There are a number of complete protocols that build upon this basic agreement mechanism, adding authentication and other details:

Java Session Id

  • TLS includes this as the various ECDHE_ cipher suites, such as ECDHE_ECDSA_WITH_AES256_GCM_SHA384 (in TLS 1.2 or earlier, TLS 1.3 cipher suites only specify the symmetric encryption component, with key agreement and authentication being negotiated via extensions instead), which means ephemeral ECDH where the exchanged ephemeral public keys are signed using long-term ECDSA keys to provide authentication, and then using the derived secret as a 256-bit key for AES-GCM authenticated encryption. TLS 1.3 mandates cipher suites that support forward-secrecy, including ECDHE. It also has some optimisations to reduce the overhead of the TLS ECDHE handshake, including support for “0-RTT” (zero round-trip time) that allows a client that has previously talked to a server to start a new session and send encrypted traffic on the very first message.

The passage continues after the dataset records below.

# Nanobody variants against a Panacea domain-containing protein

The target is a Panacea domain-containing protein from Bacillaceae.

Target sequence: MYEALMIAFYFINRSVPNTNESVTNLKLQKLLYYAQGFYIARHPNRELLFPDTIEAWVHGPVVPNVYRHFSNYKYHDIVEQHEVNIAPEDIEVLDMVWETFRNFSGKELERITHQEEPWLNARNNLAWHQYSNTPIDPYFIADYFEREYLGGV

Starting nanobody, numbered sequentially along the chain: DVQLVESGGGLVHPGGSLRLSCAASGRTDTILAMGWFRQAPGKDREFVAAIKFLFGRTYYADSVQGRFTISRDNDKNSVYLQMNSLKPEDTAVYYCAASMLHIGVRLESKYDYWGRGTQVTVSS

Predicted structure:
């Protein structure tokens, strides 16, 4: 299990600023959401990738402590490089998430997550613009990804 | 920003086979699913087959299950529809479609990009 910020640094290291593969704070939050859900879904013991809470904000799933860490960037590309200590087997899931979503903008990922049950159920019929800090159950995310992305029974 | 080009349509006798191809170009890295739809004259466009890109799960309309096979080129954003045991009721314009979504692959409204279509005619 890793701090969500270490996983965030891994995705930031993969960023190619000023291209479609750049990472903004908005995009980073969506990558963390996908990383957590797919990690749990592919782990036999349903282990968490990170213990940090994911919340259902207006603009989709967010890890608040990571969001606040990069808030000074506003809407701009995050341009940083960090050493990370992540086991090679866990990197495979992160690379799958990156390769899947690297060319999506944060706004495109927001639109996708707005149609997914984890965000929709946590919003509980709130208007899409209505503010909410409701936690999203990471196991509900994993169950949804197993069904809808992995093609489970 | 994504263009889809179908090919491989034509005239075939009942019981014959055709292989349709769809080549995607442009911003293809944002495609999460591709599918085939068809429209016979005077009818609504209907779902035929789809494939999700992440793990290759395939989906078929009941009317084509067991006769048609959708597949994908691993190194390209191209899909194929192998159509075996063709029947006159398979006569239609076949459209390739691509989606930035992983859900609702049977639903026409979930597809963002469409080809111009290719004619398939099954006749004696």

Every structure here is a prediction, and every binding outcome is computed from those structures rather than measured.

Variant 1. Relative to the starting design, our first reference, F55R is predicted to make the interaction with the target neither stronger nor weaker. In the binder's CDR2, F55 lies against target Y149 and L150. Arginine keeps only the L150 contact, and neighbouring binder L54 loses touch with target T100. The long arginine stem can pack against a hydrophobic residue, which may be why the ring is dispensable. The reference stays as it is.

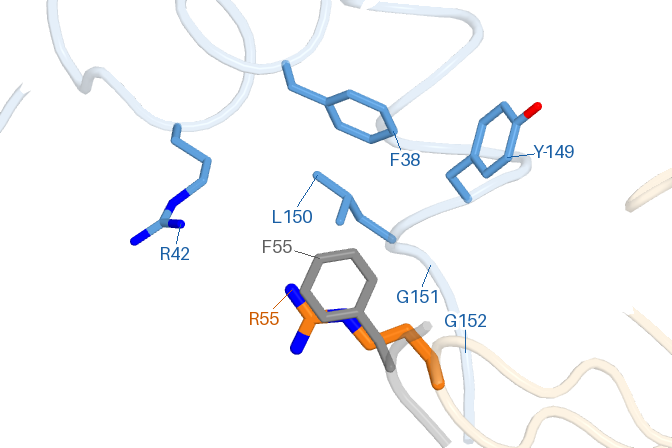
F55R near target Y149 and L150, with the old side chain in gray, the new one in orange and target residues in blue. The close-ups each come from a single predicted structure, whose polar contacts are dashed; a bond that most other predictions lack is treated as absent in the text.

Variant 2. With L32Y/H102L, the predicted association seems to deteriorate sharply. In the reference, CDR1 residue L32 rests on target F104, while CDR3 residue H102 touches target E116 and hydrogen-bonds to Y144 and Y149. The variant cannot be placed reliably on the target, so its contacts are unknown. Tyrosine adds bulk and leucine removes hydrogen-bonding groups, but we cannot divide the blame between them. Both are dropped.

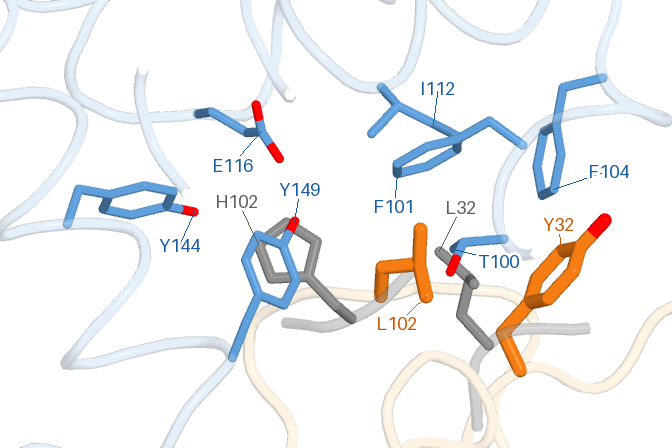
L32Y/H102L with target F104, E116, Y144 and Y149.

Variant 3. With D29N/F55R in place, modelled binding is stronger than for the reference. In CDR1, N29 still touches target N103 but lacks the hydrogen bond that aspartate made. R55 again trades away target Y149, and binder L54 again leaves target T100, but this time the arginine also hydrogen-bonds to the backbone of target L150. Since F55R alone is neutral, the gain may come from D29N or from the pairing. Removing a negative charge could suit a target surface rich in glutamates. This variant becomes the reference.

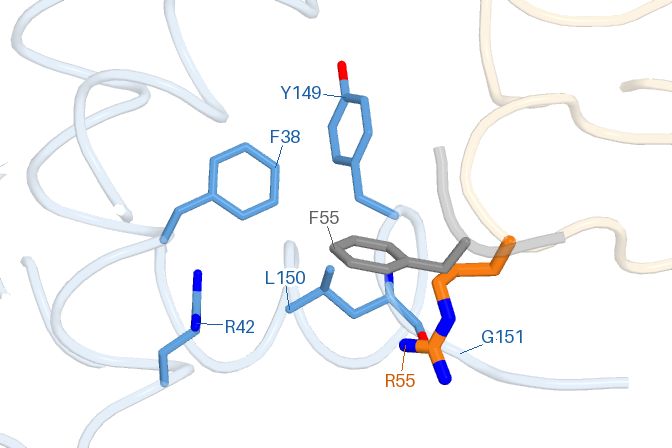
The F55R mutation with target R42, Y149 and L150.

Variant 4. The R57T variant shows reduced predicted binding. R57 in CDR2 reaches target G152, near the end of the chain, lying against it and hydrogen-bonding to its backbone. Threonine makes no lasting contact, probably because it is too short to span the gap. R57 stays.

  • Protocols like Noise or CurveCP (or CurveZMQ).
  • The JSON Web Token (JWT) specs describe a ECDH-ES (ephemeral-static) key agreement and key derivation approach. In this case the recipient has a long-term (static) public key and the sender uses an ephemeral key-pair. This allows the recipient to immediately send a message, without an interactive handshake (i.e., the recipient can be offline, as in email), and it also authenticates the recipient if the long-term public key can be trusted (e.g. via a CA signature, web of trust, etc). However, it gives up forward secrecy, as any compromise of the recipient’s long-term private key will allow decryption of all previous messages sent to that recipient under that key pair. It should be possible to build something like TLS’s 0-RTT mechanism on top of this, but I don’t know of a fully worked out design (and I wouldn’t attempt it unless you know what you are doing).